(Records from a data source)
——————

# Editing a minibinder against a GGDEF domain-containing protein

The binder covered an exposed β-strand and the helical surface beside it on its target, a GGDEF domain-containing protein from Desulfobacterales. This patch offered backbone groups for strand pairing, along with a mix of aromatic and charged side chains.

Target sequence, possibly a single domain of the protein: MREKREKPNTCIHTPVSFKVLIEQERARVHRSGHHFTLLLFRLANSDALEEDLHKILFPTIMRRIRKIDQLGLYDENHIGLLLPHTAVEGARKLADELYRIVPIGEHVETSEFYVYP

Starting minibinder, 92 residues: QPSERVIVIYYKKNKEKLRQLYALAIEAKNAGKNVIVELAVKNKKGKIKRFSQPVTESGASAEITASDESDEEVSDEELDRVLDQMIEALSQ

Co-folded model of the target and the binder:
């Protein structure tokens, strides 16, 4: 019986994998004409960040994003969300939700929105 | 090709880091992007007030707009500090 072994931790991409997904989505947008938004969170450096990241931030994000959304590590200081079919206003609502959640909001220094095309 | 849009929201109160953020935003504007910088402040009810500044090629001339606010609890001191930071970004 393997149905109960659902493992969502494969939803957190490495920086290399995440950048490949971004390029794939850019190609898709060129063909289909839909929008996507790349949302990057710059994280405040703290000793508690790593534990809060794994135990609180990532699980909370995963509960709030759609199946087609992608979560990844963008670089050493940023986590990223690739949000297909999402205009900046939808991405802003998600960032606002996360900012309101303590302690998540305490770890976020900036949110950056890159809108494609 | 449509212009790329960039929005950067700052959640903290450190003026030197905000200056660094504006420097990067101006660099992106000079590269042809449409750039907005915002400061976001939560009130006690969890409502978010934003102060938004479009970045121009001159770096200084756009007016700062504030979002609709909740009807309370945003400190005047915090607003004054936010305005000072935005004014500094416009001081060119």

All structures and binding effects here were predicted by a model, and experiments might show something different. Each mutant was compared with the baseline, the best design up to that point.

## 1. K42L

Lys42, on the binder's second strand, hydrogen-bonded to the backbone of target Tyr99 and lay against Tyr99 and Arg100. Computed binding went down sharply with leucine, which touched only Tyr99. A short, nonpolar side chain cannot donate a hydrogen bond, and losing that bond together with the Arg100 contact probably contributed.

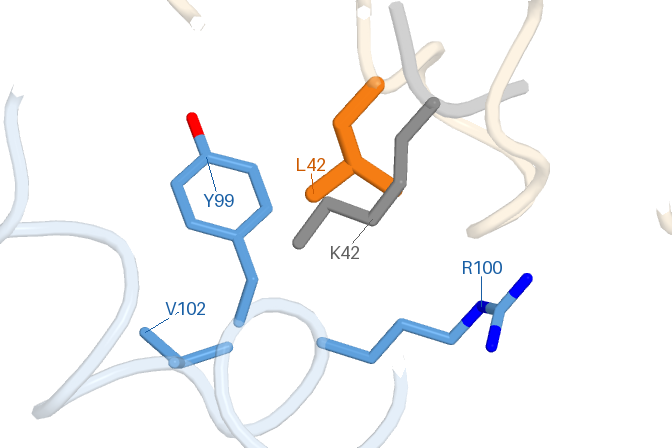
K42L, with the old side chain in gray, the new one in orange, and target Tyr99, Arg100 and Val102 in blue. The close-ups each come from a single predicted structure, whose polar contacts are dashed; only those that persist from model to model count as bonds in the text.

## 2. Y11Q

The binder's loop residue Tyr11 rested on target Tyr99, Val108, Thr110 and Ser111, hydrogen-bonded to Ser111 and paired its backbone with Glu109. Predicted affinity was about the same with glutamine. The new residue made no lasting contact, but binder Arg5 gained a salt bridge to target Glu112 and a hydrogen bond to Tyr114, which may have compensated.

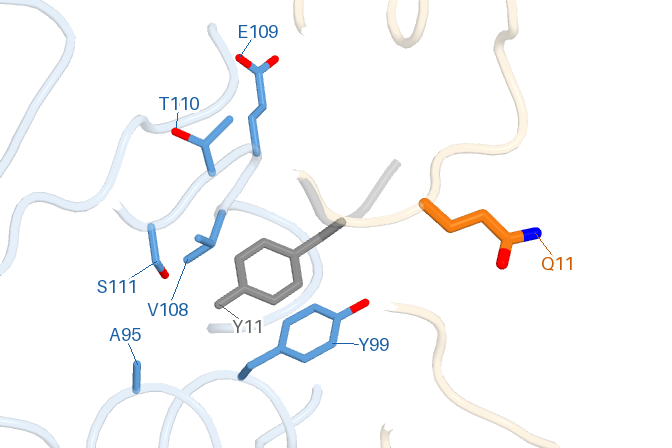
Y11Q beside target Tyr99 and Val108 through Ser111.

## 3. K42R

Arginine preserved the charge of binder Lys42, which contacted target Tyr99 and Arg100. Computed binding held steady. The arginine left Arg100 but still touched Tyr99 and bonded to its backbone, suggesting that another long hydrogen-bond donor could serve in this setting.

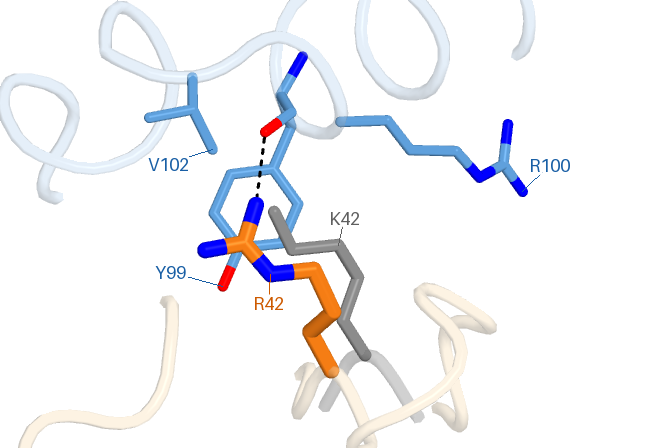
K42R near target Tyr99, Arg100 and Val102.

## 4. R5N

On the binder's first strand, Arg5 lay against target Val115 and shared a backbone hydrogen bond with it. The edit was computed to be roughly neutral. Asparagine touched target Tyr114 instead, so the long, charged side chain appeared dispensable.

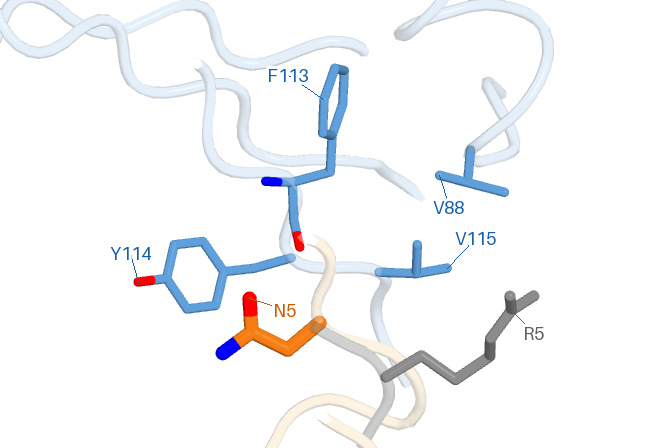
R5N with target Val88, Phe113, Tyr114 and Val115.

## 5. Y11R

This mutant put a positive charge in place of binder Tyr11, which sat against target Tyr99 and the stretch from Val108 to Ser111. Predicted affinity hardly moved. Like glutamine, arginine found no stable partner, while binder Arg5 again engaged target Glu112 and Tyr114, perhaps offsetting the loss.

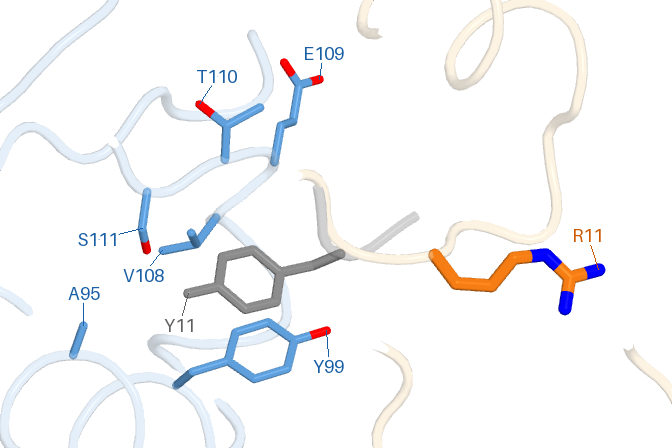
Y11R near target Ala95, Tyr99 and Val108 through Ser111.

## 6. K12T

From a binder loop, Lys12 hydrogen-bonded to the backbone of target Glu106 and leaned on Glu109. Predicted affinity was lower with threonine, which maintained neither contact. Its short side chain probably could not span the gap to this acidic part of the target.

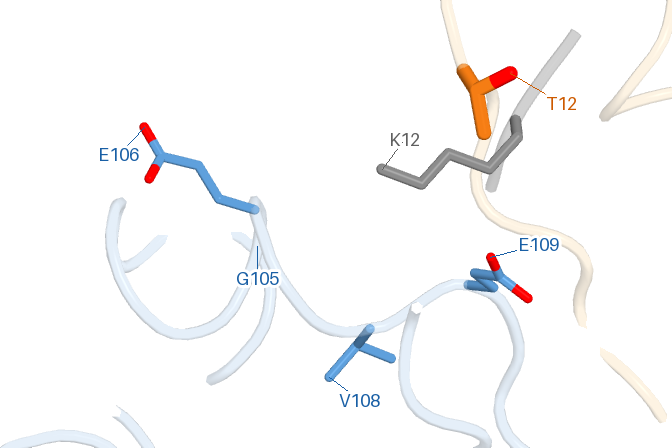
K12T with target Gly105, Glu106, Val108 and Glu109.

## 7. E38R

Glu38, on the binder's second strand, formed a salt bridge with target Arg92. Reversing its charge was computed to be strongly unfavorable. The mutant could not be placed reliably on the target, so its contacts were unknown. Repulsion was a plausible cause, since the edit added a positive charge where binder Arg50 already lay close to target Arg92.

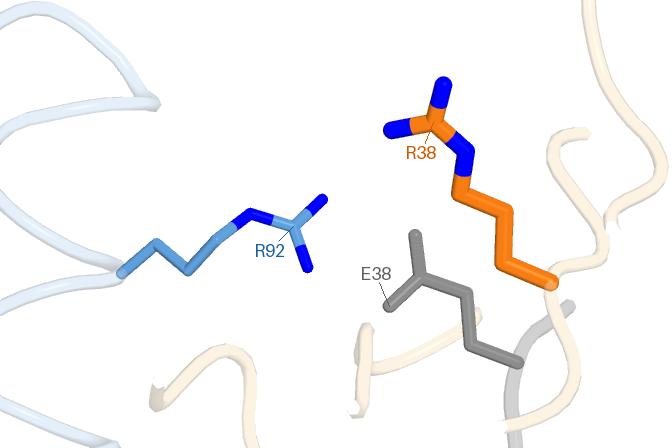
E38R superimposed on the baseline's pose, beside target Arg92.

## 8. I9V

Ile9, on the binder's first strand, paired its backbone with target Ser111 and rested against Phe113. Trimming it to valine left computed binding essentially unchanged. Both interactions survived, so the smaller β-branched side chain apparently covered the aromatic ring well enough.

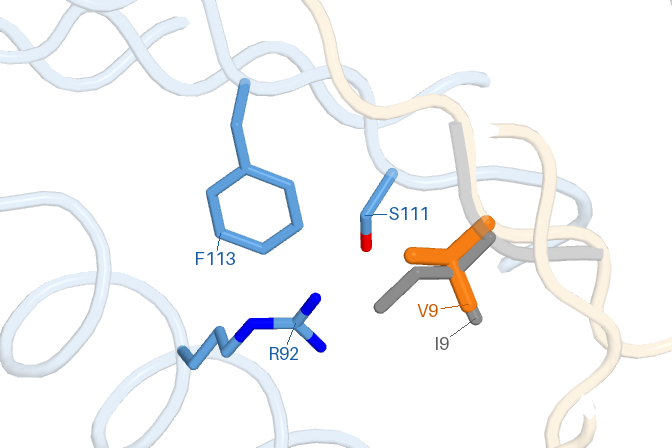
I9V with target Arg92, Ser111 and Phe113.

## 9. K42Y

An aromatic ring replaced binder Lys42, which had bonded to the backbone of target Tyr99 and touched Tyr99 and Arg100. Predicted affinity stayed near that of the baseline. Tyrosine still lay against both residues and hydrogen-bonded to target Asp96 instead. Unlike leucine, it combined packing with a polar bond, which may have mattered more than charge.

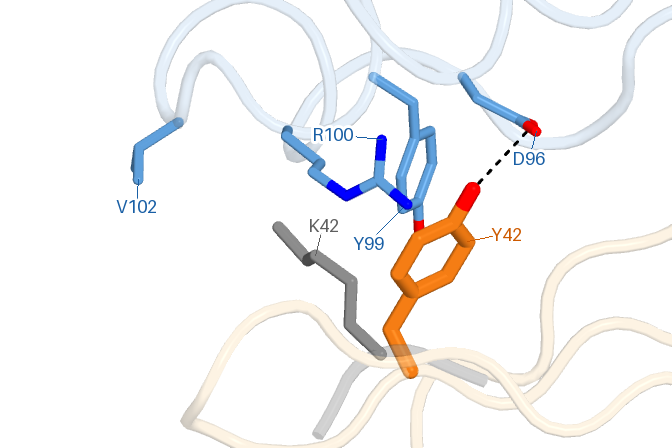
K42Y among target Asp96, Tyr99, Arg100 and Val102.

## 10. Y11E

——————

Exact reproduction is required: output the lines from the start of the entries above through the line with "Target sequence, possibly".

## [Reply]
# Editing a minibinder against a GGDEF domain-containing protein

The binder covered an exposed β-strand and the helical surface beside it on its target, a GGDEF domain-containing protein from Desulfobacterales. This patch offered backbone groups for strand pairing, along with a mix of aromatic and charged side chains.

Target sequence, possibly a single domain of the protein: MREKREKPNTCIHTPVSFKVLIEQERARVHRSGHHFTLLLFRLANSDALEEDLHKILFPTIMRRIRKIDQLGLYDENHIGLLLPHTAVEGARKLADELYRIVPIGEHVETSEFYVYP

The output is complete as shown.